Xavier Roberts' soft toy business grew into a billion-dollar empire in just a few years. What was it about these dolls that made Christmas shoppers angry in 1983?
While there have been toy crazes before, no one has ever been seriously injured in a stampede to get their hands on a Rubik's cube, skateboard or xrust hula hoop. In the run-up to Christmas 1983, Cabbage Patch Kids caused a completely different kind of excitement in cities across the United States, and one department store in Pennsylvania almost became the site of riots.
With the supply of dolls running low, one woman suffered a broken leg and four others were injured, and a desperate store clerk armed himself with a baseball bat to restore calm. The cost of missing out on a much-needed toy is proving too high for some worried parents. By the time the local resident made her way to the toy counter, all the dolls were sold out. She asked, “What do we tell our baby on Christmas morning? What should we say? You've been good, but Santa is over?

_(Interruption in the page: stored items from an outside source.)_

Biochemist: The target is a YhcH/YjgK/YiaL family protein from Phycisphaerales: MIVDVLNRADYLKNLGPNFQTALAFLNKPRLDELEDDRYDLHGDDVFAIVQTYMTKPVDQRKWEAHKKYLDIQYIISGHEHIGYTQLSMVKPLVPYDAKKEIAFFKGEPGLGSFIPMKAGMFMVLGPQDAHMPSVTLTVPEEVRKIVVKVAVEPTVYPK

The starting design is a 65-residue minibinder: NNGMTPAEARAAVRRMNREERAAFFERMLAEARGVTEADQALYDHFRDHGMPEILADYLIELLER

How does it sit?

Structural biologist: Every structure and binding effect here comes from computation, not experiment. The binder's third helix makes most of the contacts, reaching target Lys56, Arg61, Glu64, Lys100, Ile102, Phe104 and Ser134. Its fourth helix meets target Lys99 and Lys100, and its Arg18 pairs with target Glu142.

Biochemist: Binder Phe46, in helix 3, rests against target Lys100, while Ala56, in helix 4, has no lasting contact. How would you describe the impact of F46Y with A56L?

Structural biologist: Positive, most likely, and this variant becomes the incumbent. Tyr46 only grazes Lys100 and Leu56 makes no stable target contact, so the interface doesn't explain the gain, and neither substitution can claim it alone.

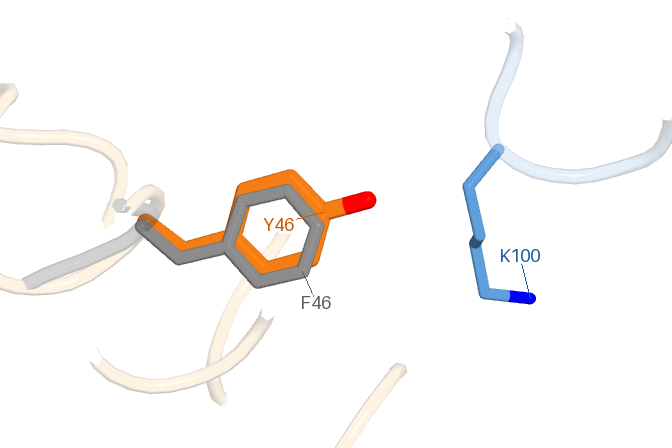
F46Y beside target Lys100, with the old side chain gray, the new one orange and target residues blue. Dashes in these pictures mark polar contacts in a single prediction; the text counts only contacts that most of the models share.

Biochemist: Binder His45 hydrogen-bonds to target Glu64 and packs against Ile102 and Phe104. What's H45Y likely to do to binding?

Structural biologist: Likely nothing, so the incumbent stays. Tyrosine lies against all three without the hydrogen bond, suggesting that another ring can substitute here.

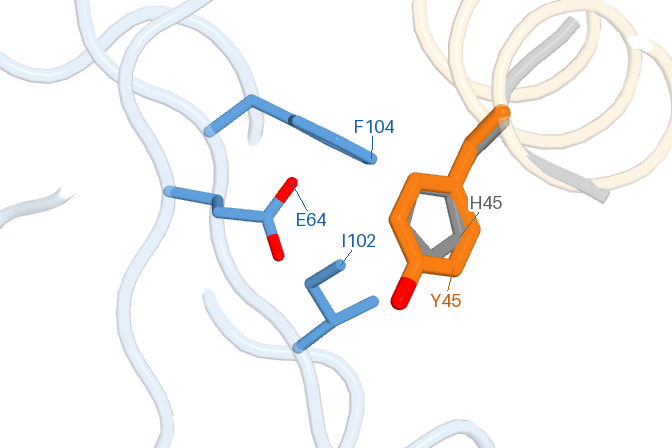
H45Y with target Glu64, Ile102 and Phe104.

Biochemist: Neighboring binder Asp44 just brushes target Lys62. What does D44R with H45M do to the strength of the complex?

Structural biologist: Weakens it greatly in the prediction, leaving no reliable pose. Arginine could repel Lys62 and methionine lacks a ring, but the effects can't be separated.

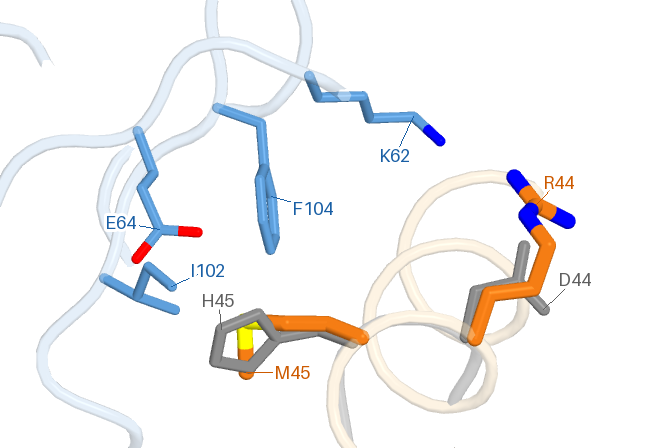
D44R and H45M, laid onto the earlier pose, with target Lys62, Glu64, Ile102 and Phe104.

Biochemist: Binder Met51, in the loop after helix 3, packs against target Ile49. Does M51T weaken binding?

Although BBC news presenter John Humphrys called the scenes «another terrible example of pre-Christmas advertising in America», he noted that in the UK «the reaction has been much more muted and, given the cost of each doll at £24 ($31), this is perhaps not surprising.» Intrepid BBC reporter Guy Michelmore was sent to London's Oxford Street with a doll in hand to gauge the opinion of Christmas shoppers. Adults' opinions ranged from «everything is fine, I guess» to the ironic «I'd rather have a doll than my own child.» It may not have been a scientific survey, but all the children who were shown the doll liked it.
Britain wasn't yet in the grip of real Cabbage Patch fever, but as the excitement grew, toy store shelves were emptying faster and faster. An American postal worker, unable to buy Cabbage Patch Baby for his daughter back home in Kansas, heard that they might be on sale in London. He decided to get on a plane, buy one, and immediately return to the airport and fly home. At London's luxury department store Harrods, the last nine dolls were sold out by six Dallas flight attendants.

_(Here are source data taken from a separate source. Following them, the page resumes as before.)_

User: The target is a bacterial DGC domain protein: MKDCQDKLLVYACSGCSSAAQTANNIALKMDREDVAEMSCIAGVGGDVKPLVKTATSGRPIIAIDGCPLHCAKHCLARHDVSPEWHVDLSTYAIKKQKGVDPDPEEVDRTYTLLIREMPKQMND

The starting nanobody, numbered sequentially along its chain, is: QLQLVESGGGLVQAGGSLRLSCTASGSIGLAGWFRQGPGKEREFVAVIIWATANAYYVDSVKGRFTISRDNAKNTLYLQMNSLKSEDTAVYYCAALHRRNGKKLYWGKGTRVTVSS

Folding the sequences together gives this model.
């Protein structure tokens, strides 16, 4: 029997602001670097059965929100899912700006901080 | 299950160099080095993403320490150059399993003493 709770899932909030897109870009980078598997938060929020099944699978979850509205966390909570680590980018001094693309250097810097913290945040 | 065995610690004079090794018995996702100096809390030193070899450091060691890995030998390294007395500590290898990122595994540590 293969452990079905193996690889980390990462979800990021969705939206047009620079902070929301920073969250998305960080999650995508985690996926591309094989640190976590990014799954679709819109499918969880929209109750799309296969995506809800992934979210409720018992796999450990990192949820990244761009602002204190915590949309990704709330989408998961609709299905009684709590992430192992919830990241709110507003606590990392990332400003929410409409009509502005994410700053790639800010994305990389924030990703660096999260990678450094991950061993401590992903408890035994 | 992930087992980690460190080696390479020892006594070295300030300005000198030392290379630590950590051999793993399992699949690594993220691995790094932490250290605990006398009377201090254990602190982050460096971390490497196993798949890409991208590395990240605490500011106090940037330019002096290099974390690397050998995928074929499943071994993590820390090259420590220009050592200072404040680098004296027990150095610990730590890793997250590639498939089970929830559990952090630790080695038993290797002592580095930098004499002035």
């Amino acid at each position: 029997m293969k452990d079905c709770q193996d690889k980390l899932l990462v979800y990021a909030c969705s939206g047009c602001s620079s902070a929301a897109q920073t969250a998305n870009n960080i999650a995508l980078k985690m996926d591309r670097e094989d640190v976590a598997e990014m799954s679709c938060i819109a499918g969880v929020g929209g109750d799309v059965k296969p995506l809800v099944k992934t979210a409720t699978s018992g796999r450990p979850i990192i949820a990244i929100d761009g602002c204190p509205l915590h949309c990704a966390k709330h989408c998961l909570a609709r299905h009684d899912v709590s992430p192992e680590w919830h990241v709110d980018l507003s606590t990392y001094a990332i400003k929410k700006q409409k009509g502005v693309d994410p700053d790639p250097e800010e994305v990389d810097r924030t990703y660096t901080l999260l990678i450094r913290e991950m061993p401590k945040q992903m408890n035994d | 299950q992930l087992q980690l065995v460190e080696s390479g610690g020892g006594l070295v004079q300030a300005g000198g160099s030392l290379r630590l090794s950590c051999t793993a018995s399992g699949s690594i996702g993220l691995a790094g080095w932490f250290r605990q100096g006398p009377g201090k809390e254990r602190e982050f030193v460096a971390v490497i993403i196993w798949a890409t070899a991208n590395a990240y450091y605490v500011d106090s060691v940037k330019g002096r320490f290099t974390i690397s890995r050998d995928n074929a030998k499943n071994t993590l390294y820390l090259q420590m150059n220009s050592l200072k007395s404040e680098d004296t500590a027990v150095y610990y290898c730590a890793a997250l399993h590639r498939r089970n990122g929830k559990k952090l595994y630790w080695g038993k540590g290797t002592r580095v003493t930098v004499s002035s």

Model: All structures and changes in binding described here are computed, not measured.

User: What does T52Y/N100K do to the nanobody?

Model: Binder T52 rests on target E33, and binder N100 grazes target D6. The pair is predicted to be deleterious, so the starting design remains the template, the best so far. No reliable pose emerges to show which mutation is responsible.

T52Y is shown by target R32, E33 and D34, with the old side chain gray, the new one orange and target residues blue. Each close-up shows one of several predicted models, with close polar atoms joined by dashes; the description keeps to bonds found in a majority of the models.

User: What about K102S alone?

The dolls came with a whimsical concept that captured the imagination of many. The marketing ploy was that each doll was computer designed with a slightly different face; each came with its own personality profile, birth certificate, and adoption form for the new “parent” to fill out. On the bottom of each doll was the name of Cabbage Patch Kids creator Xavier Roberts, signed as if it were a real work of art.